Two of the most common species of thrips are the Western Flower Thrip and the Tobacco Thrip


The western Flower Thrips (Frankliniella occidentalis) is a worldwide pest with a wide range of host plants. A year-round invasive pest, they are less destructive during wet weather. The western flower thrips is a small insect with a narrow body (up to 1.2 mm in length) and yellowish in color. The male is smaller and lighter in color than the female; both have feathered wings and in the resting state they form a dark line along the back (where the wings meet).

Tobacco thrips (Frankliniella fusca) is a worldwide pest with a wide range of host plants. The tobacco thrips is a small insect with a narrow body; females are usually brown or black and the males are yellow, having eight segmented antennae. Some are winged (macropterous) and other aren’t (brachypterous).

Thrips can inflict various kinds of damage on a crop.

Direct damage

Adults and nymphs feed on plant sap reducing the chlorophyll content, thus causing yellowing of foliage, accompanied sometimes by dehydration and defoliation. If the infestation occurs early enough in the season, the death of young plants. Damage to the flowers appears as light spots on the petals, necrosis, blackening of the margins of the petals and discoloration of the flowers.

Indirect damage

The indirect damage is caused by the transfer of harmful viral diseases such as Tomato Spotted Wilt Virus (TSWV) and various disease vectors, such as Botrytis and Alternaria, which may penetrate via feeding sites. The typical signs of damage on fruit are silvering in sweet pepper, bronzing in strawberry, malformation in cucumber, and small perforations in tomato. In addition, there is a decrease in yield because of the falling of fruit.

Natural Enemies

There are specific natural enemies for different species of thrips.

The primary beneficial insects that are natural enemies of whiteflies are as follows: 

(Click the name of the beneficial insect for additional information) 

BioCucumeris - (Neoseiulus cucumeris) is a predatory mite widely used in the control of immature thrips (egg and larvae) as well as other species of mites.

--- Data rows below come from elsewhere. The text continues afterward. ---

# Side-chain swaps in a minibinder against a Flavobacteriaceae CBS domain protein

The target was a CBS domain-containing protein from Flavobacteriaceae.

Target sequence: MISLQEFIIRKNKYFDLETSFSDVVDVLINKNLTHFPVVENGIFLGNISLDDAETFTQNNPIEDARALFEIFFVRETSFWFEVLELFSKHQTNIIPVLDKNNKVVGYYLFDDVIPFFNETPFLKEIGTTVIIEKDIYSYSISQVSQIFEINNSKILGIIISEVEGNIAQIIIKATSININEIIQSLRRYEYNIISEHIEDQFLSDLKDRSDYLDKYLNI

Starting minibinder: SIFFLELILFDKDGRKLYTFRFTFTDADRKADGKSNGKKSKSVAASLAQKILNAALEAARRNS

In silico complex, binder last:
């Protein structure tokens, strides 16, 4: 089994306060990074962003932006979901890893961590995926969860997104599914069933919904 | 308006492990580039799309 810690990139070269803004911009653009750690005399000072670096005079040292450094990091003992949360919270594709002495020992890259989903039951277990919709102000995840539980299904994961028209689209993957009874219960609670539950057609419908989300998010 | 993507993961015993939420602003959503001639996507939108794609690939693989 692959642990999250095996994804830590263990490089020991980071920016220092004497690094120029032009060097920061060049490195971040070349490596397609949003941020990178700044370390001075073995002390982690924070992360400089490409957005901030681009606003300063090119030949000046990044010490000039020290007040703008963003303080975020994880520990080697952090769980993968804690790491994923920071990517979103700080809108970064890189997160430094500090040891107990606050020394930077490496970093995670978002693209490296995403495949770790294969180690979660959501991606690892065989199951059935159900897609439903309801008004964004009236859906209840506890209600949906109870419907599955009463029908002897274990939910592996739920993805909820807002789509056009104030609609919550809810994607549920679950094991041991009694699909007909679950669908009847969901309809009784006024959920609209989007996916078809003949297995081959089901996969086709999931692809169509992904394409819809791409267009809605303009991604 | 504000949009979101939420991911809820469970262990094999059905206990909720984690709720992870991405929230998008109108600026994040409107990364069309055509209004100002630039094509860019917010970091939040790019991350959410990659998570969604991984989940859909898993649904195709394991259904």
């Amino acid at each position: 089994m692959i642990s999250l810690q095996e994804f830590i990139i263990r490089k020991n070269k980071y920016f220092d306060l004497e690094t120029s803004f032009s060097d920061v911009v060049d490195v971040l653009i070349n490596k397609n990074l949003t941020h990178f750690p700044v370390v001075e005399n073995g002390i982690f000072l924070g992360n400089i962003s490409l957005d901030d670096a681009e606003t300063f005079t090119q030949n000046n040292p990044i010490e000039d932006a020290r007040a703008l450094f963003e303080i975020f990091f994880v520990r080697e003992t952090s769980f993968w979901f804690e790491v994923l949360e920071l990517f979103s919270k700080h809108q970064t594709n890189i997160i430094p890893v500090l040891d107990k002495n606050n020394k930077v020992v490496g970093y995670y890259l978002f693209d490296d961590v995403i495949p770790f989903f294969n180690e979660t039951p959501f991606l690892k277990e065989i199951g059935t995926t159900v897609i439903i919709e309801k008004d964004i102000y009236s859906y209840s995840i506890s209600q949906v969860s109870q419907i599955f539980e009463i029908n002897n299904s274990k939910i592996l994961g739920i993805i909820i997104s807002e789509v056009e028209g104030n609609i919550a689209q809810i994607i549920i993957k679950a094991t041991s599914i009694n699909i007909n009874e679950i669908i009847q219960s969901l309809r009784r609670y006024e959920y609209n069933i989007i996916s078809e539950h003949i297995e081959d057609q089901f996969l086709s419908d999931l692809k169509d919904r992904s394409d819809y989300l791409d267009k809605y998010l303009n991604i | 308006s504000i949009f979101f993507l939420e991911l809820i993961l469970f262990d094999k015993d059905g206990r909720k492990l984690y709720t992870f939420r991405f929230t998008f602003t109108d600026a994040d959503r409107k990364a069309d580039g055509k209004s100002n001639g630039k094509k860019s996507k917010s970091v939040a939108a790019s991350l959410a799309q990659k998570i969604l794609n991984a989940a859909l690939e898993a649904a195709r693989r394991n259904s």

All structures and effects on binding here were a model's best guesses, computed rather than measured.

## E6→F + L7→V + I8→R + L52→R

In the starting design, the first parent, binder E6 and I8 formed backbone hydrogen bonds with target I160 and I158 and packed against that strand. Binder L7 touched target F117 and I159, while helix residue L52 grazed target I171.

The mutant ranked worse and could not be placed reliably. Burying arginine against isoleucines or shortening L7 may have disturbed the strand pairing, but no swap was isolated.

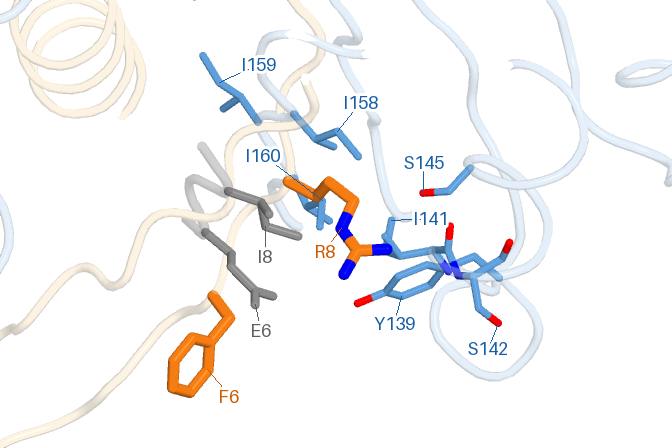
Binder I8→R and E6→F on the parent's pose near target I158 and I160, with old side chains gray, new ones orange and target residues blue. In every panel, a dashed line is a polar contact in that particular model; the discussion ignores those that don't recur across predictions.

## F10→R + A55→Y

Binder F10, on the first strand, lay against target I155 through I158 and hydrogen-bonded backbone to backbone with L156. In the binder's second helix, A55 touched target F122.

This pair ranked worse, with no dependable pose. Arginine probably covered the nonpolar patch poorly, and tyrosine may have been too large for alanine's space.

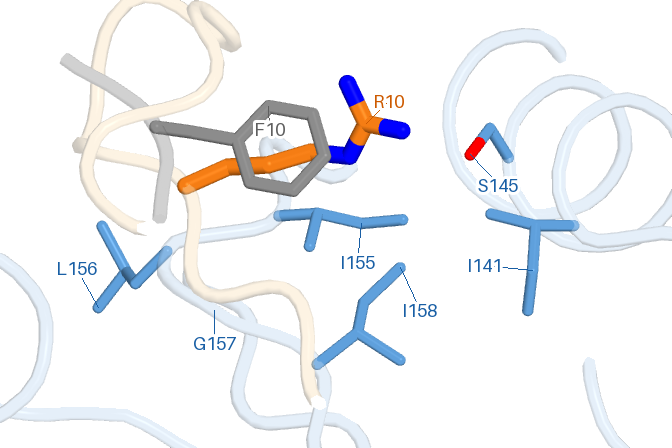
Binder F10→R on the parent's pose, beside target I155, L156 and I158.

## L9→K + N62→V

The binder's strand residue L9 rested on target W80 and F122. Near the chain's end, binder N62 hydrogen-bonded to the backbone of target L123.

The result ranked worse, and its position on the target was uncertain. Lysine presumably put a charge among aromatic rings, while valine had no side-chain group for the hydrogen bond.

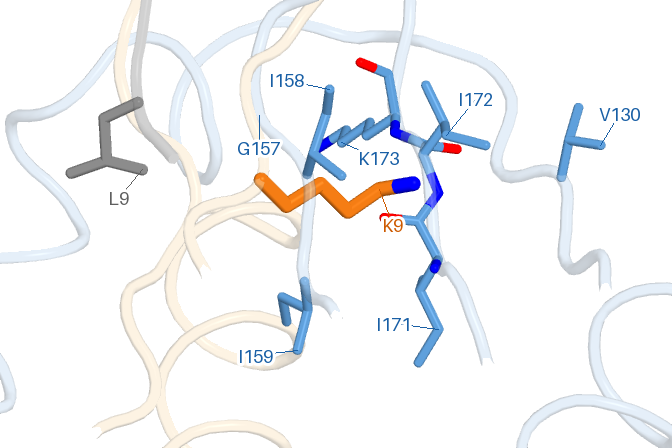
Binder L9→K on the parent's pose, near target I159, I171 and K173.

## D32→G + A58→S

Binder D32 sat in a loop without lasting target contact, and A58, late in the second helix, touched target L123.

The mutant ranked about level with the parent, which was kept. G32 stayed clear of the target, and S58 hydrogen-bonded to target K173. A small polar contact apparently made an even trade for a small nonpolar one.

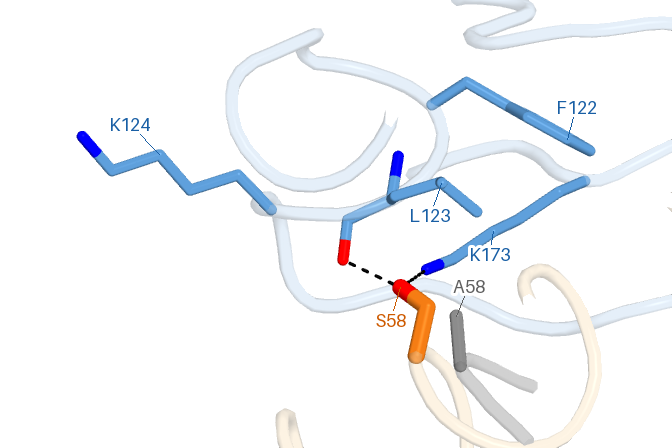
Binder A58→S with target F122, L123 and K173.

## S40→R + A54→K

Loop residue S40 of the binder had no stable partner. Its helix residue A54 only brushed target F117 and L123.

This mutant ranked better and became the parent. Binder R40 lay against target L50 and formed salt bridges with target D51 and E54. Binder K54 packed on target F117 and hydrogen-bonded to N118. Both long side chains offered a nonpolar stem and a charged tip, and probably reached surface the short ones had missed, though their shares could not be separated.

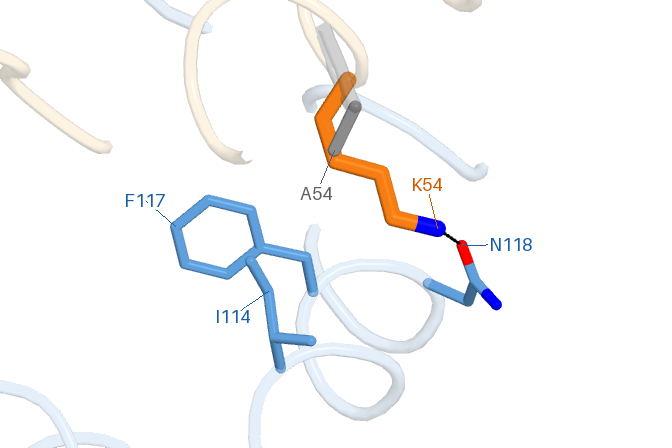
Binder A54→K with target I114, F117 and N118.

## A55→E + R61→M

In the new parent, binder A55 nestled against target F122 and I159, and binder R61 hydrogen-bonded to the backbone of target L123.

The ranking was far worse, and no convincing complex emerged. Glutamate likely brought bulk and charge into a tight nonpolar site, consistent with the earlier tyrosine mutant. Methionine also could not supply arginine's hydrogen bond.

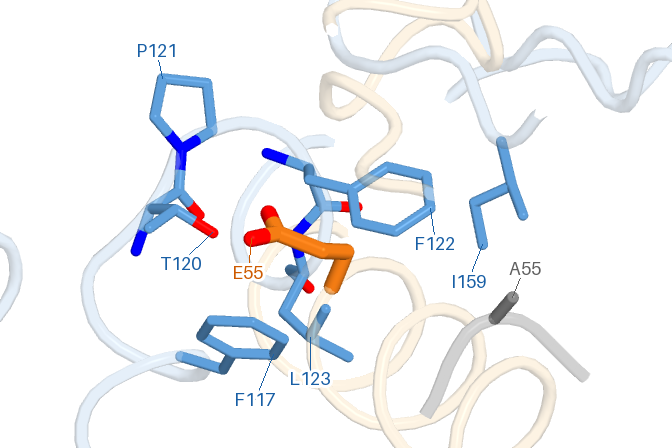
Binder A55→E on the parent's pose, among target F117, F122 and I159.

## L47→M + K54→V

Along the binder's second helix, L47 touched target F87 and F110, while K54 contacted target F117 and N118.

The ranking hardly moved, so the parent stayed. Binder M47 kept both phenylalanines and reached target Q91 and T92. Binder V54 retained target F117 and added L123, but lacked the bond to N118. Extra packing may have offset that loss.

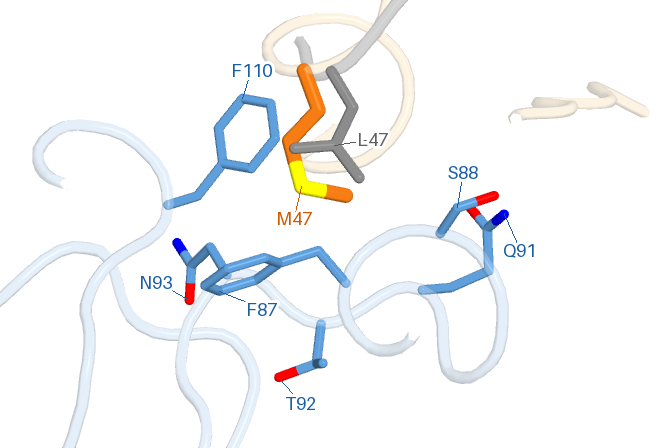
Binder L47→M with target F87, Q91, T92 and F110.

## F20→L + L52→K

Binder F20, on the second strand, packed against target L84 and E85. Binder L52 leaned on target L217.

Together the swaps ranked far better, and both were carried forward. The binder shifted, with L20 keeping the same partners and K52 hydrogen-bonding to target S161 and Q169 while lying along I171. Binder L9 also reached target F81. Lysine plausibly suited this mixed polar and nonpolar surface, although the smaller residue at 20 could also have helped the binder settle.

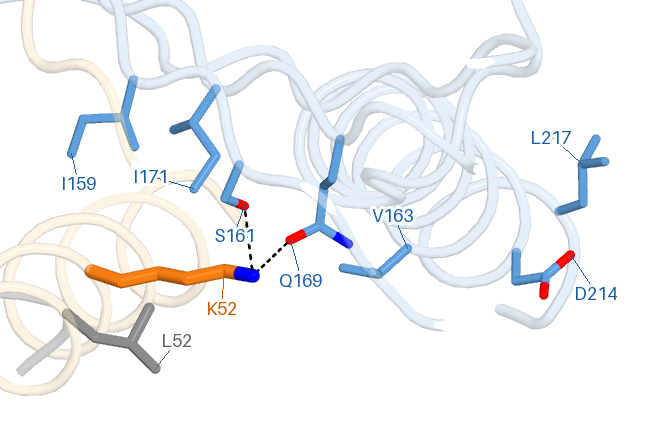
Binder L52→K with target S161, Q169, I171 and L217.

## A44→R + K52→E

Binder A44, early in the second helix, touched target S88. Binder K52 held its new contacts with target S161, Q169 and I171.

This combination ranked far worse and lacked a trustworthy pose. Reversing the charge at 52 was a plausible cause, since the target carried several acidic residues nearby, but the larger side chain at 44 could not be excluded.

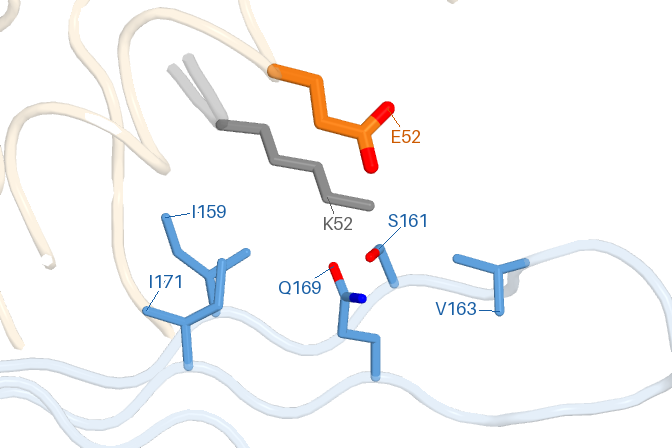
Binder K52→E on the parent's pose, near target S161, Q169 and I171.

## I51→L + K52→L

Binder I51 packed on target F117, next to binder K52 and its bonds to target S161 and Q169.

Although very small (1mm), BioCucumeris can be recognized by its oblong shape and quick mobility along the underside of leaves and in flowers.

BioStratiolaelaps - (Stratiolaelaps scimitus) is a soil-dwelling predatory mite whose nymphs and adults feed on fungus gnat larva, thrips pupae and other small invertebrates. These predatory mites stay at the base of plant stems and on the soil, rarely transferring onto the plant itself.

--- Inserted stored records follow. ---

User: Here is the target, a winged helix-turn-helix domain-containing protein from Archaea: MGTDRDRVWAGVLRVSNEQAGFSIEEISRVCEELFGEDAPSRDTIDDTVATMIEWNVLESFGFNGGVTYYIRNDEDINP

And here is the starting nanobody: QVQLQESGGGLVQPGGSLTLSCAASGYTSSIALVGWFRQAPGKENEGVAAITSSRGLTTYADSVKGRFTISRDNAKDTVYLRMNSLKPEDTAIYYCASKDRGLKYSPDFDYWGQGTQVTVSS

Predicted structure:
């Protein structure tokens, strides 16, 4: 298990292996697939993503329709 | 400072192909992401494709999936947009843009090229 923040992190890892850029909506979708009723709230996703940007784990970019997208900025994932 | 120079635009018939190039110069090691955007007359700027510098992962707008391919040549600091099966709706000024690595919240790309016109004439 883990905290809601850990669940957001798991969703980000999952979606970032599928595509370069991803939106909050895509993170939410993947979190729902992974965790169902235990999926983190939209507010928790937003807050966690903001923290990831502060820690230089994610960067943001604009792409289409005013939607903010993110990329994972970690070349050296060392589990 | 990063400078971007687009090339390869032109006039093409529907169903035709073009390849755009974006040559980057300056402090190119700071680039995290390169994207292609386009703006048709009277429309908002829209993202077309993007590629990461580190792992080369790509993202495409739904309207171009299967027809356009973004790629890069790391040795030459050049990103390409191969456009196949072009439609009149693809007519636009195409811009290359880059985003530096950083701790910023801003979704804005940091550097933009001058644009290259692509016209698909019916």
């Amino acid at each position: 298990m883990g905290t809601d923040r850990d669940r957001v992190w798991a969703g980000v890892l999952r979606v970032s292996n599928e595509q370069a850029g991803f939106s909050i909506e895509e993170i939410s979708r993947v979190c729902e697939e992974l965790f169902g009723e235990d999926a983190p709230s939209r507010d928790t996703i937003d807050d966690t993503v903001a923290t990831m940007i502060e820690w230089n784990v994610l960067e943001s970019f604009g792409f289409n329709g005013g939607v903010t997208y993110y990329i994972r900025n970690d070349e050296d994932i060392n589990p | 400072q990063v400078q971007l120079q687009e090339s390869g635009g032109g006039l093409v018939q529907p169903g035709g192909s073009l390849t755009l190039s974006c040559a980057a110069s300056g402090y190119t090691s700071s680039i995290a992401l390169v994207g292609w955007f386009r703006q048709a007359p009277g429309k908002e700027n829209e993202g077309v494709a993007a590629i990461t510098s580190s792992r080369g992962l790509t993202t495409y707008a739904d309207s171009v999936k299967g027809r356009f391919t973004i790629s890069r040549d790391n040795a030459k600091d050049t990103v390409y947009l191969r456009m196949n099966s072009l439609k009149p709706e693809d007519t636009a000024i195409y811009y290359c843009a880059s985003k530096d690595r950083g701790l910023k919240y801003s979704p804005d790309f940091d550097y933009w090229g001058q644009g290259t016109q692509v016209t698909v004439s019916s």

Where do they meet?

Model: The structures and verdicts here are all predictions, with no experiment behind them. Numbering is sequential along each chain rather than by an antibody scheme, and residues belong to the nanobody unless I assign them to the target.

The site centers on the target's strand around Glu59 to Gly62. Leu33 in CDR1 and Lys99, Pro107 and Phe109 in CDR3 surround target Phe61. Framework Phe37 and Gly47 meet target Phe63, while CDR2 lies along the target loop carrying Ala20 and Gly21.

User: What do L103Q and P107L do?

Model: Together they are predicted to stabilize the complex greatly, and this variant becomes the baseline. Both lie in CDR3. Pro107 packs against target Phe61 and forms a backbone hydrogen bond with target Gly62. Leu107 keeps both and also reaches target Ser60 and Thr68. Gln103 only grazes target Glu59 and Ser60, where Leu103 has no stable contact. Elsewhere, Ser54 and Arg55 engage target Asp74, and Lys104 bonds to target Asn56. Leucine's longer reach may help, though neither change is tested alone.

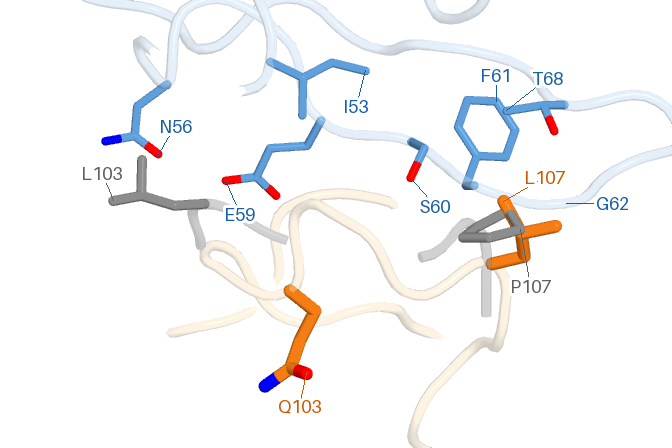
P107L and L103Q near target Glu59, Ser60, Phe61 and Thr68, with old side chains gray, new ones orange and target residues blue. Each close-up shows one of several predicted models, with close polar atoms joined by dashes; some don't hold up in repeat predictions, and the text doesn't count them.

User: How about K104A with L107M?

BioSwirski (Amblyseius swirskii) is an efficient predatory mite used for the control of young stages of the western flower thrips as well as the eggs and young nymphs of whiteflies. It also feeds on red spider mites as well as on broad mites.

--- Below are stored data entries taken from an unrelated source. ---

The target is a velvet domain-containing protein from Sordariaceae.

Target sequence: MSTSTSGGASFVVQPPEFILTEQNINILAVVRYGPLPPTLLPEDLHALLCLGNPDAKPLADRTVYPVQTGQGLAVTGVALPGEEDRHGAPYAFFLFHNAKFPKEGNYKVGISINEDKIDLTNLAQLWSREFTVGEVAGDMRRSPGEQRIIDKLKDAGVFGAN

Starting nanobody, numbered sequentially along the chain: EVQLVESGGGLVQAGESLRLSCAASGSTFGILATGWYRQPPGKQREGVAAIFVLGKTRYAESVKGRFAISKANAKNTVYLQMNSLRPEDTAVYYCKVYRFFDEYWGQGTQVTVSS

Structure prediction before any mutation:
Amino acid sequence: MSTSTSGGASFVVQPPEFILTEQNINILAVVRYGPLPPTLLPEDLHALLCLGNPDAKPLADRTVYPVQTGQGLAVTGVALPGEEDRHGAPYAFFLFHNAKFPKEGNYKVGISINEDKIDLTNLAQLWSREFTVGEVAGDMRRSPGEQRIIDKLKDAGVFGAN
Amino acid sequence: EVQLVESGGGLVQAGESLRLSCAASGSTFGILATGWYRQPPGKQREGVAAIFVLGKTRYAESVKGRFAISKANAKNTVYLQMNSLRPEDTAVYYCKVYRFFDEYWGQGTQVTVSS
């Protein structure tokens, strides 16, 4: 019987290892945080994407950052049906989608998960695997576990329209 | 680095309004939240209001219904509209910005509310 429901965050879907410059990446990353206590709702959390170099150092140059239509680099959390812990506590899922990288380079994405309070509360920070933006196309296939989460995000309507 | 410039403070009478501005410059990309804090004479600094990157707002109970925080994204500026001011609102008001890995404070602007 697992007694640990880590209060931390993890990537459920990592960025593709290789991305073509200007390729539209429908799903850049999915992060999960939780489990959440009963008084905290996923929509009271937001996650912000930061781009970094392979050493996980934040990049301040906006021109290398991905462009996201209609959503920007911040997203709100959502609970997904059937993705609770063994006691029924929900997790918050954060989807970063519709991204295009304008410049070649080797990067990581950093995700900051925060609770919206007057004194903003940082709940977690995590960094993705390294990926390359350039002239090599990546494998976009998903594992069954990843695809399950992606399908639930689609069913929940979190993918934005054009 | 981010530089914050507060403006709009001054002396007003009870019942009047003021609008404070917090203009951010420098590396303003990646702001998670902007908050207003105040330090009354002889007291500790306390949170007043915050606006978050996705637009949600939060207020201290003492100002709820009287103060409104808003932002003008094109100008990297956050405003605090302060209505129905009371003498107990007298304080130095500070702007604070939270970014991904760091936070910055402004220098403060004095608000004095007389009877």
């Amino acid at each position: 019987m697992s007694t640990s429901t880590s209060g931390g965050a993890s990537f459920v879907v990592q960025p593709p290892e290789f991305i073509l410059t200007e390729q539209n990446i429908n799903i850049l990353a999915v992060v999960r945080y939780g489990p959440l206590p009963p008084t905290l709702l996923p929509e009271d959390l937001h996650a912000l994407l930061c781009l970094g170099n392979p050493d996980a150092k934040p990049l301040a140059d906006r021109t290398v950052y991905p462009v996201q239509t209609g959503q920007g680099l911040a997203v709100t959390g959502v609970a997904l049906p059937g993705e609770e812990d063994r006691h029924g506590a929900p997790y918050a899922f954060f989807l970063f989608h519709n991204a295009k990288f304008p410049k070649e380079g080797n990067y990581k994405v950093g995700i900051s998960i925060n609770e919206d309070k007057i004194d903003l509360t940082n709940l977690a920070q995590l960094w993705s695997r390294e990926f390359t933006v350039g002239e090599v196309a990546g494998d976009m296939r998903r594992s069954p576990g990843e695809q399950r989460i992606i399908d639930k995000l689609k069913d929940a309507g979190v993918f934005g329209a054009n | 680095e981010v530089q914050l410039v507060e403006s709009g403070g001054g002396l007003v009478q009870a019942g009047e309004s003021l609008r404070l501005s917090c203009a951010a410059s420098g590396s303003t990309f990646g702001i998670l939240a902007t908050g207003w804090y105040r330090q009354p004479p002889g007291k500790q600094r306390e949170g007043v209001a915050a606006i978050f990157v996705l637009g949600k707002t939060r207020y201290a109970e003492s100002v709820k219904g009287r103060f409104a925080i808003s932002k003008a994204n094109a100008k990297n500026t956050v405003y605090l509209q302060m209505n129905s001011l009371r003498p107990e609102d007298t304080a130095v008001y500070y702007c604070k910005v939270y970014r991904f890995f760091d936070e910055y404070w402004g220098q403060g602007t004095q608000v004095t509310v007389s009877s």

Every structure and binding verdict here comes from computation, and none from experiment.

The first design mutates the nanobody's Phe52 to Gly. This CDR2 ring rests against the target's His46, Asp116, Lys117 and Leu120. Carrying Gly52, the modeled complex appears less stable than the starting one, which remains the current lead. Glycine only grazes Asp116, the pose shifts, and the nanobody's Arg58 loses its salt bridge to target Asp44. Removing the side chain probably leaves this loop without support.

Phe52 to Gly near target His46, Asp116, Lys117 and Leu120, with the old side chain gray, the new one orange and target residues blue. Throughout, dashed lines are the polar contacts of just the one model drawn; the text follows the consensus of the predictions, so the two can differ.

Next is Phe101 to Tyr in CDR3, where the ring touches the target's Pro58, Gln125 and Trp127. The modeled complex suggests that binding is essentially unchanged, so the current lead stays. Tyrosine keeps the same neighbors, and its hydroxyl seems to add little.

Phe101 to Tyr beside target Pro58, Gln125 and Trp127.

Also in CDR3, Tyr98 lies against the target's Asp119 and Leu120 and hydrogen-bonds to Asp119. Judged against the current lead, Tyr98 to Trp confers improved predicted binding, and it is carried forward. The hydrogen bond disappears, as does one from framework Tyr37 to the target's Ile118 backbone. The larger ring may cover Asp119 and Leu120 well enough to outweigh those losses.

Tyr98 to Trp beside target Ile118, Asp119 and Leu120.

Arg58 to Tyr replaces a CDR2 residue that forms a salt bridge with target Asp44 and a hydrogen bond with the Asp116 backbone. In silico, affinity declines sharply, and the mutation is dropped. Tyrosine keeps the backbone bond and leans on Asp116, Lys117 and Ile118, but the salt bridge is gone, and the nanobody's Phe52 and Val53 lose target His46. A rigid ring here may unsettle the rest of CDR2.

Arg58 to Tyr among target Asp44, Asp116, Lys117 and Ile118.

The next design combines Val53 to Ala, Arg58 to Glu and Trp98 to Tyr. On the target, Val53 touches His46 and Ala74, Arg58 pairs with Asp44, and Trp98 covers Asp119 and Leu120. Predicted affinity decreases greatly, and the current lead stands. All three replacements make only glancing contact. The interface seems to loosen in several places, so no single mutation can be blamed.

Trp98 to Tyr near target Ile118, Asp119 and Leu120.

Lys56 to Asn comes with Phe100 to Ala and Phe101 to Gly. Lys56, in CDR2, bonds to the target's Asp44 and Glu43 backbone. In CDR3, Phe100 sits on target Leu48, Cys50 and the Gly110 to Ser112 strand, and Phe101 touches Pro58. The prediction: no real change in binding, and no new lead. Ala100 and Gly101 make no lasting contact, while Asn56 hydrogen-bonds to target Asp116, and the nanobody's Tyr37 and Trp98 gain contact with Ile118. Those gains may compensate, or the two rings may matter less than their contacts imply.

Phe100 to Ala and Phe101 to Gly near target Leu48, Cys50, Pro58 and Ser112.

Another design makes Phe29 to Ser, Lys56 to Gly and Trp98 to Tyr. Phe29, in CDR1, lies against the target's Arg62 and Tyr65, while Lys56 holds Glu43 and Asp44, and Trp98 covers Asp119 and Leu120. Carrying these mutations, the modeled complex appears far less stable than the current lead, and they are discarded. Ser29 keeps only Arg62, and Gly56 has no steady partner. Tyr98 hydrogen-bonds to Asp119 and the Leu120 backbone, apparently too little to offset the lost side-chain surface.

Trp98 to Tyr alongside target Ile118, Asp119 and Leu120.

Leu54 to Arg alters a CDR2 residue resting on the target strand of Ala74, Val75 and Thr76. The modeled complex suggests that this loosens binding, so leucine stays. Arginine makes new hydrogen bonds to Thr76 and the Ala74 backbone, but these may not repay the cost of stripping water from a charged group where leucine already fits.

BioAtheta - (Dalotia coriaria) is a fast-moving, soil dwelling rove beetle. A generalist predator, it feeds on a wide range of small insects and mites but is primarily an egg predator. BioAtheta is used in the control of fungus gnats, thrips pupae, shore flies, moth fly larvae, root mealybugs, springtails and other small arthropods.

BioOrius - (Orius laevigatus) is a predatory minute pirate bug equipped with piercing-sucking mouth parts, and two pairs of wings, the front pair being partially rigid. The adult is brown-black with grey spots.

BioSf - An entomopathogenic nematode containing infective juveniles of Steinernema feltiae in an inert carrier.

In addition to these insects, the following insects also target thrips along with their primary enemies:

BioAndersoni - (Amblyseius andersoni) is a predatory mite that feeds on small arthropod prey and pollen. BioAndersoni is less than 1mm in length and is often used in tomatoes due to its ability to maneuver between trichomes.

BioCalifornicus - (Neoseiulus californicus) is an effective predatory mite of a wide array of pest mites.